▶ [DESCRIPTION OF THE TASK]
Return each line of the records with nothing changed, pictures excepted.

(Extracted data entries)

_ _ _ _

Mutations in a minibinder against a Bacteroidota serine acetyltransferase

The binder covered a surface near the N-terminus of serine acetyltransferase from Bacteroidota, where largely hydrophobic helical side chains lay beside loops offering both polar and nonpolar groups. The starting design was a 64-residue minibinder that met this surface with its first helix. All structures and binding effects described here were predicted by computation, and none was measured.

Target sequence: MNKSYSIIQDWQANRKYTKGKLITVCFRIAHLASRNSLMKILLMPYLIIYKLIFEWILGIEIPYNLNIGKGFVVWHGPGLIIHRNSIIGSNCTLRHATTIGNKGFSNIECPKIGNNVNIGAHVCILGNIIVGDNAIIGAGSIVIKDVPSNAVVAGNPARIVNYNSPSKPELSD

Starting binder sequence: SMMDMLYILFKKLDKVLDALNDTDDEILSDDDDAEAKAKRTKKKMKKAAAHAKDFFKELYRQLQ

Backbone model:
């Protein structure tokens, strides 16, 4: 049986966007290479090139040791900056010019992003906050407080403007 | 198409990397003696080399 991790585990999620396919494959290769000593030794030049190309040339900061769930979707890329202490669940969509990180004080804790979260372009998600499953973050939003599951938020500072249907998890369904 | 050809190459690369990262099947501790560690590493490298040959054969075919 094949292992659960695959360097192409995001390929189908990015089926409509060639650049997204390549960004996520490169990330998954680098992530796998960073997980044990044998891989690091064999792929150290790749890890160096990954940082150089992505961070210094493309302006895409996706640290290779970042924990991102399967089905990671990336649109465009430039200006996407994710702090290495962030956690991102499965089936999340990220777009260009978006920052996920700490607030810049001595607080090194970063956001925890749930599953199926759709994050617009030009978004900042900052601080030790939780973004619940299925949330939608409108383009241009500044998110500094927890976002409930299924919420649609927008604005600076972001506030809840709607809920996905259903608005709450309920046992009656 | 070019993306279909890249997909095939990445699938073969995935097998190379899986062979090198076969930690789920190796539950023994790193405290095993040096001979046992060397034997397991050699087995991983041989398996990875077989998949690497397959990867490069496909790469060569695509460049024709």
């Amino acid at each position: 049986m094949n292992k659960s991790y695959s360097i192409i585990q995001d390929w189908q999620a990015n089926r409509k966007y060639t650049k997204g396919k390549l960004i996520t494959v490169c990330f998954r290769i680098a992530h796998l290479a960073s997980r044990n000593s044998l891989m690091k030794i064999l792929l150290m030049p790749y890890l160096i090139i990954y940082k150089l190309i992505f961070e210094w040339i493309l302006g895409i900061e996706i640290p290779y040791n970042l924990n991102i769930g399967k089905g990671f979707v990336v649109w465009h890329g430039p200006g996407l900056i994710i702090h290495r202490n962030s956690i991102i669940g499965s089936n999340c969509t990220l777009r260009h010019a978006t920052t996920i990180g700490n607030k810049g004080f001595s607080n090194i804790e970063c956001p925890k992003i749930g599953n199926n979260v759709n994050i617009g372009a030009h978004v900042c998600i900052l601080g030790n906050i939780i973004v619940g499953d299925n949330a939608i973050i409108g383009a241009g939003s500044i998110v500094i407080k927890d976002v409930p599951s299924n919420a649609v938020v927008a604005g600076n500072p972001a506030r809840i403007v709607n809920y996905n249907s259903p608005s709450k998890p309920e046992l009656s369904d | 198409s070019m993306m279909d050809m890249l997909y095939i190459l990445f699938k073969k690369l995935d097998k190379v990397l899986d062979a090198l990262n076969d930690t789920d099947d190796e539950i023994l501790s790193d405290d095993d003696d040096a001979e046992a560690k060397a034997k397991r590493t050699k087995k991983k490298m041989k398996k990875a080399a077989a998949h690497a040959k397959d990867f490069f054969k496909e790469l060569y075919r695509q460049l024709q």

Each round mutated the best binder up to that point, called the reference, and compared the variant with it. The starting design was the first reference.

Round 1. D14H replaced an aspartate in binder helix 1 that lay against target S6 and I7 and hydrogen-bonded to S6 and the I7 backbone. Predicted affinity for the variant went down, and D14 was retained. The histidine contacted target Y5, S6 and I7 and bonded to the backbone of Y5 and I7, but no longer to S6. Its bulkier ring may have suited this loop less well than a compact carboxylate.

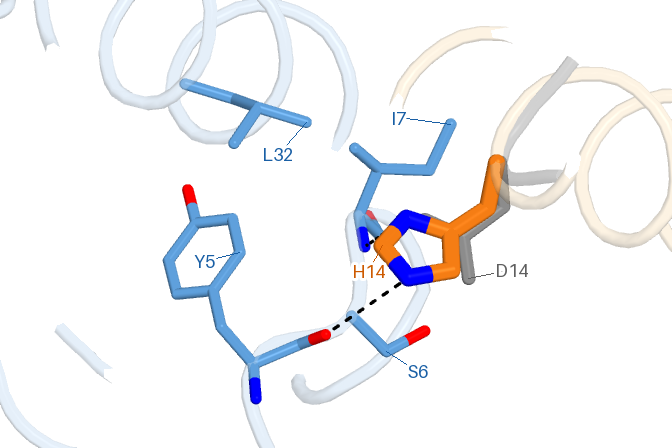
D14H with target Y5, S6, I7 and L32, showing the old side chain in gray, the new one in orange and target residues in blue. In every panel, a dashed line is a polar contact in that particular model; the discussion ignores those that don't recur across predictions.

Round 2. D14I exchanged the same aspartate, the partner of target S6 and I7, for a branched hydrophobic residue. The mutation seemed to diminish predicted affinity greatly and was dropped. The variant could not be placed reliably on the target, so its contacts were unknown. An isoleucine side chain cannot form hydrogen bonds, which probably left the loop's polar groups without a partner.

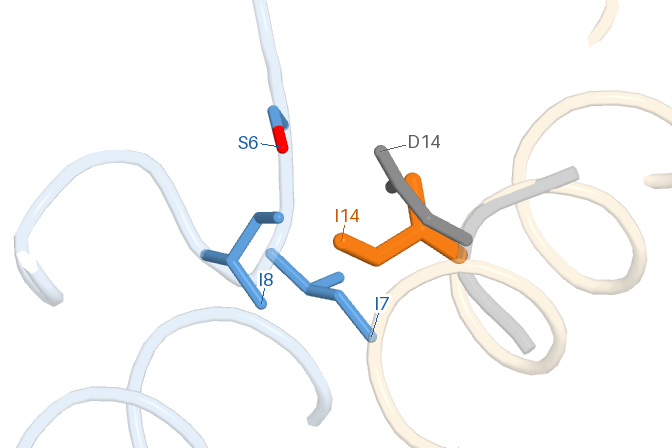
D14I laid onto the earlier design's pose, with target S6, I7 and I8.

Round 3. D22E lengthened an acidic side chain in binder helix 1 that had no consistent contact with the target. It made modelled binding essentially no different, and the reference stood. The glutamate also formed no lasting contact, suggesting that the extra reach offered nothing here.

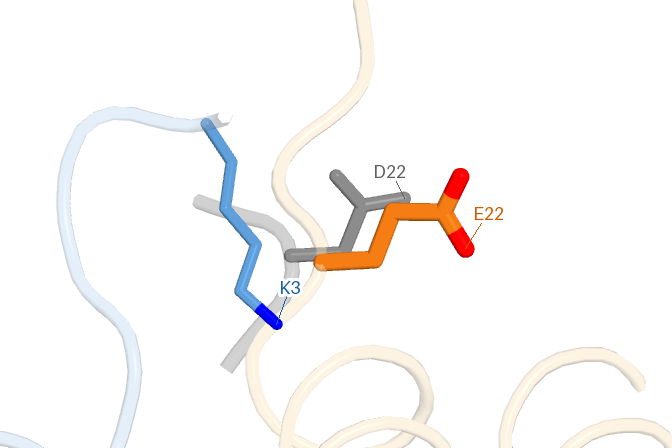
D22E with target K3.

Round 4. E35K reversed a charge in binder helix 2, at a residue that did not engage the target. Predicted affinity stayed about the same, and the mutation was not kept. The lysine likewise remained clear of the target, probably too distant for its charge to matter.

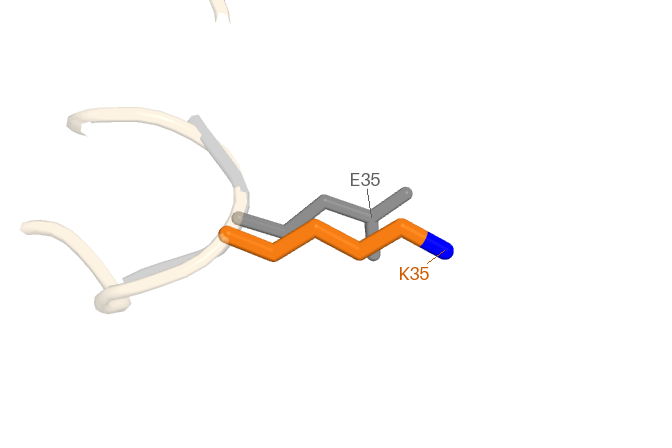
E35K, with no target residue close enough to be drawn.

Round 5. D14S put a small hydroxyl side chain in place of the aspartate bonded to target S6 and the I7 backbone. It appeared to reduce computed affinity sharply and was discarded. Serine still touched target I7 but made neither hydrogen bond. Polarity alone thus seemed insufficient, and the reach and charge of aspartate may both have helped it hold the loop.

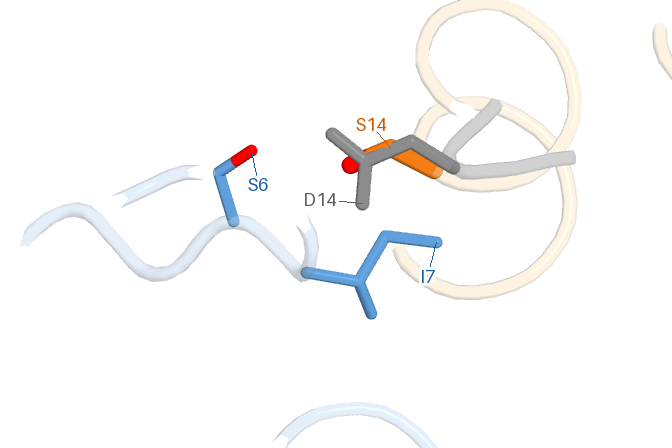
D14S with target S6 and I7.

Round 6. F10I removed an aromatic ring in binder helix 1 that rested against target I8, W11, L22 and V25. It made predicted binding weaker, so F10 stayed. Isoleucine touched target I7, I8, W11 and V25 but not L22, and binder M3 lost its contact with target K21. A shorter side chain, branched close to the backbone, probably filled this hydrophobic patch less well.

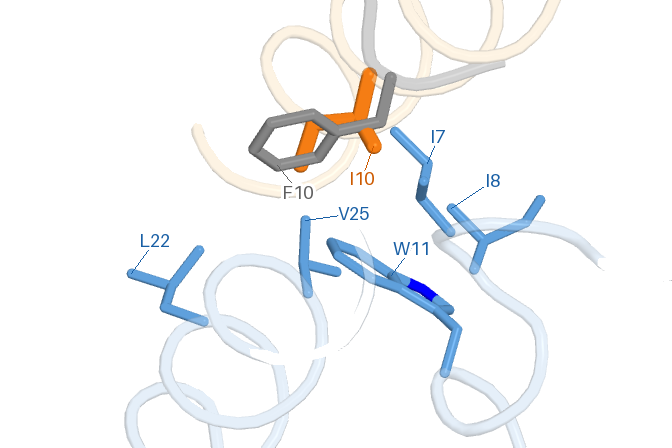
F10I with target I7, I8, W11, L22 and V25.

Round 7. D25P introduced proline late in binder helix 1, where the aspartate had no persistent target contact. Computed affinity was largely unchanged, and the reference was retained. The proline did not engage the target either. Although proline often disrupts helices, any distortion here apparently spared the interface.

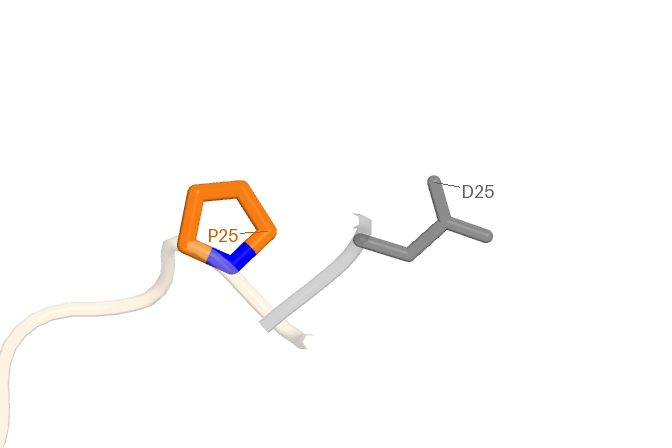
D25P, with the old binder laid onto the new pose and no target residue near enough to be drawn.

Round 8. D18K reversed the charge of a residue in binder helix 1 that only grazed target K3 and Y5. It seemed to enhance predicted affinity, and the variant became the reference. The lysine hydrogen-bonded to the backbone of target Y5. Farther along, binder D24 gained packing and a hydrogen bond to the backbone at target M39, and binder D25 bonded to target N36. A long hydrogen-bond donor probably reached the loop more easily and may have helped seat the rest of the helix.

_ _ _ _

▶ [WRITTEN SOLUTION]
Mutations in a minibinder against a Bacteroidota serine acetyltransferase

The binder covered a surface near the N-terminus of serine acetyltransferase from Bacteroidota, where largely hydrophobic helical side chains lay beside loops offering both polar and nonpolar groups. The starting design was a 64-residue minibinder that met this surface with its first helix. All structures and binding effects described here were predicted by computation, and none was measured.

Target sequence: MNKSYSIIQDWQANRKYTKGKLITVCFRIAHLASRNSLMKILLMPYLIIYKLIFEWILGIEIPYNLNIGKGFVVWHGPGLIIHRNSIIGSNCTLRHATTIGNKGFSNIECPKIGNNVNIGAHVCILGNIIVGDNAIIGAGSIVIKDVPSNAVVAGNPARIVNYNSPSKPELSD

Starting binder sequence: SMMDMLYILFKKLDKVLDALNDTDDEILSDDDDAEAKAKRTKKKMKKAAAHAKDFFKELYRQLQ

Backbone model:
């Protein structure tokens, strides 16, 4: 049986966007290479090139040791900056010019992003906050407080403007 | 198409990397003696080399 991790585990999620396919494959290769000593030794030049190309040339900061769930979707890329202490669940969509990180004080804790979260372009998600499953973050939003599951938020500072249907998890369904 | 050809190459690369990262099947501790560690590493490298040959054969075919 094949292992659960695959360097192409995001390929189908990015089926409509060639650049997204390549960004996520490169990330998954680098992530796998960073997980044990044998891989690091064999792929150290790749890890160096990954940082150089992505961070210094493309302006895409996706640290290779970042924990991102399967089905990671990336649109465009430039200006996407994710702090290495962030956690991102499965089936999340990220777009260009978006920052996920700490607030810049001595607080090194970063956001925890749930599953199926759709994050617009030009978004900042900052601080030790939780973004619940299925949330939608409108383009241009500044998110500094927890976002409930299924919420649609927008604005600076972001506030809840709607809920996905259903608005709450309920046992009656 | 070019993306279909890249997909095939990445699938073969995935097998190379899986062979090198076969930690789920190796539950023994790193405290095993040096001979046992060397034997397991050699087995991983041989398996990875077989998949690497397959990867490069496909790469060569695509460049024709």
């Amino acid at each position: 049986m094949n292992k659960s991790y695959s360097i192409i585990q995001d390929w189908q999620a990015n089926r409509k966007y060639t650049k997204g396919k390549l960004i996520t494959v490169c990330f998954r290769i680098a992530h796998l290479a960073s997980r044990n000593s044998l891989m690091k030794i064999l792929l150290m030049p790749y890890l160096i090139i990954y940082k150089l190309i992505f961070e210094w040339i493309l302006g895409i900061e996706i640290p290779y040791n970042l924990n991102i769930g399967k089905g990671f979707v990336v649109w465009h890329g430039p200006g996407l900056i994710i702090h290495r202490n962030s956690i991102i669940g499965s089936n999340c969509t990220l777009r260009h010019a978006t920052t996920i990180g700490n607030k810049g004080f001595s607080n090194i804790e970063c956001p925890k992003i749930g599953n199926n979260v759709n994050i617009g372009a030009h978004v900042c998600i900052l601080g030790n906050i939780i973004v619940g499953d299925n949330a939608i973050i409108g383009a241009g939003s500044i998110v500094i407080k927890d976002v409930p599951s299924n919420a649609v938020v927008a604005g600076n500072p972001a506030r809840i403007v709607n809920y996905n249907s259903p608005s709450k998890p309920e046992l009656s369904d | 198409s070019m993306m279909d050809m890249l997909y095939i190459l990445f699938k073969k690369l995935d097998k190379v990397l899986d062979a090198l990262n076969d930690t789920d099947d190796e539950i023994l501790s790193d405290d095993d003696d040096a001979e046992a560690k060397a034997k397991r590493t050699k087995k991983k490298m041989k398996k990875a080399a077989a998949h690497a040959k397959d990867f490069f054969k496909e790469l060569y075919r695509q460049l024709q």

Each round mutated the best binder up to that point, called the reference, and compared the variant with it. The starting design was the first reference.

Round 1. D14H replaced an aspartate in binder helix 1 that lay against target S6 and I7 and hydrogen-bonded to S6 and the I7 backbone. Predicted affinity for the variant went down, and D14 was retained. The histidine contacted target Y5, S6 and I7 and bonded to the backbone of Y5 and I7, but no longer to S6. Its bulkier ring may have suited this loop less well than a compact carboxylate.

D14H with target Y5, S6, I7 and L32, showing the old side chain in gray, the new one in orange and target residues in blue. In every panel, a dashed line is a polar contact in that particular model; the discussion ignores those that don't recur across predictions.

Round 2. D14I exchanged the same aspartate, the partner of target S6 and I7, for a branched hydrophobic residue. The mutation seemed to diminish predicted affinity greatly and was dropped. The variant could not be placed reliably on the target, so its contacts were unknown. An isoleucine side chain cannot form hydrogen bonds, which probably left the loop's polar groups without a partner.

D14I laid onto the earlier design's pose, with target S6, I7 and I8.

Round 3. D22E lengthened an acidic side chain in binder helix 1 that had no consistent contact with the target. It made modelled binding essentially no different, and the reference stood. The glutamate also formed no lasting contact, suggesting that the extra reach offered nothing here.

D22E with target K3.

Round 4. E35K reversed a charge in binder helix 2, at a residue that did not engage the target. Predicted affinity stayed about the same, and the mutation was not kept. The lysine likewise remained clear of the target, probably too distant for its charge to matter.

E35K, with no target residue close enough to be drawn.

Round 5. D14S put a small hydroxyl side chain in place of the aspartate bonded to target S6 and the I7 backbone. It appeared to reduce computed affinity sharply and was discarded. Serine still touched target I7 but made neither hydrogen bond. Polarity alone thus seemed insufficient, and the reach and charge of aspartate may both have helped it hold the loop.

D14S with target S6 and I7.

Round 6. F10I removed an aromatic ring in binder helix 1 that rested against target I8, W11, L22 and V25. It made predicted binding weaker, so F10 stayed. Isoleucine touched target I7, I8, W11 and V25 but not L22, and binder M3 lost its contact with target K21. A shorter side chain, branched close to the backbone, probably filled this hydrophobic patch less well.

F10I with target I7, I8, W11, L22 and V25.

Round 7. D25P introduced proline late in binder helix 1, where the aspartate had no persistent target contact. Computed affinity was largely unchanged, and the reference was retained. The proline did not engage the target either. Although proline often disrupts helices, any distortion here apparently spared the interface.

D25P, with the old binder laid onto the new pose and no target residue near enough to be drawn.

Round 8. D18K reversed the charge of a residue in binder helix 1 that only grazed target K3 and Y5. It seemed to enhance predicted affinity, and the variant became the reference. The lysine hydrogen-bonded to the backbone of target Y5. Farther along, binder D24 gained packing and a hydrogen bond to the backbone at target M39, and binder D25 bonded to target N36. A long hydrogen-bond donor probably reached the loop more easily and may have helped seat the rest of the helix.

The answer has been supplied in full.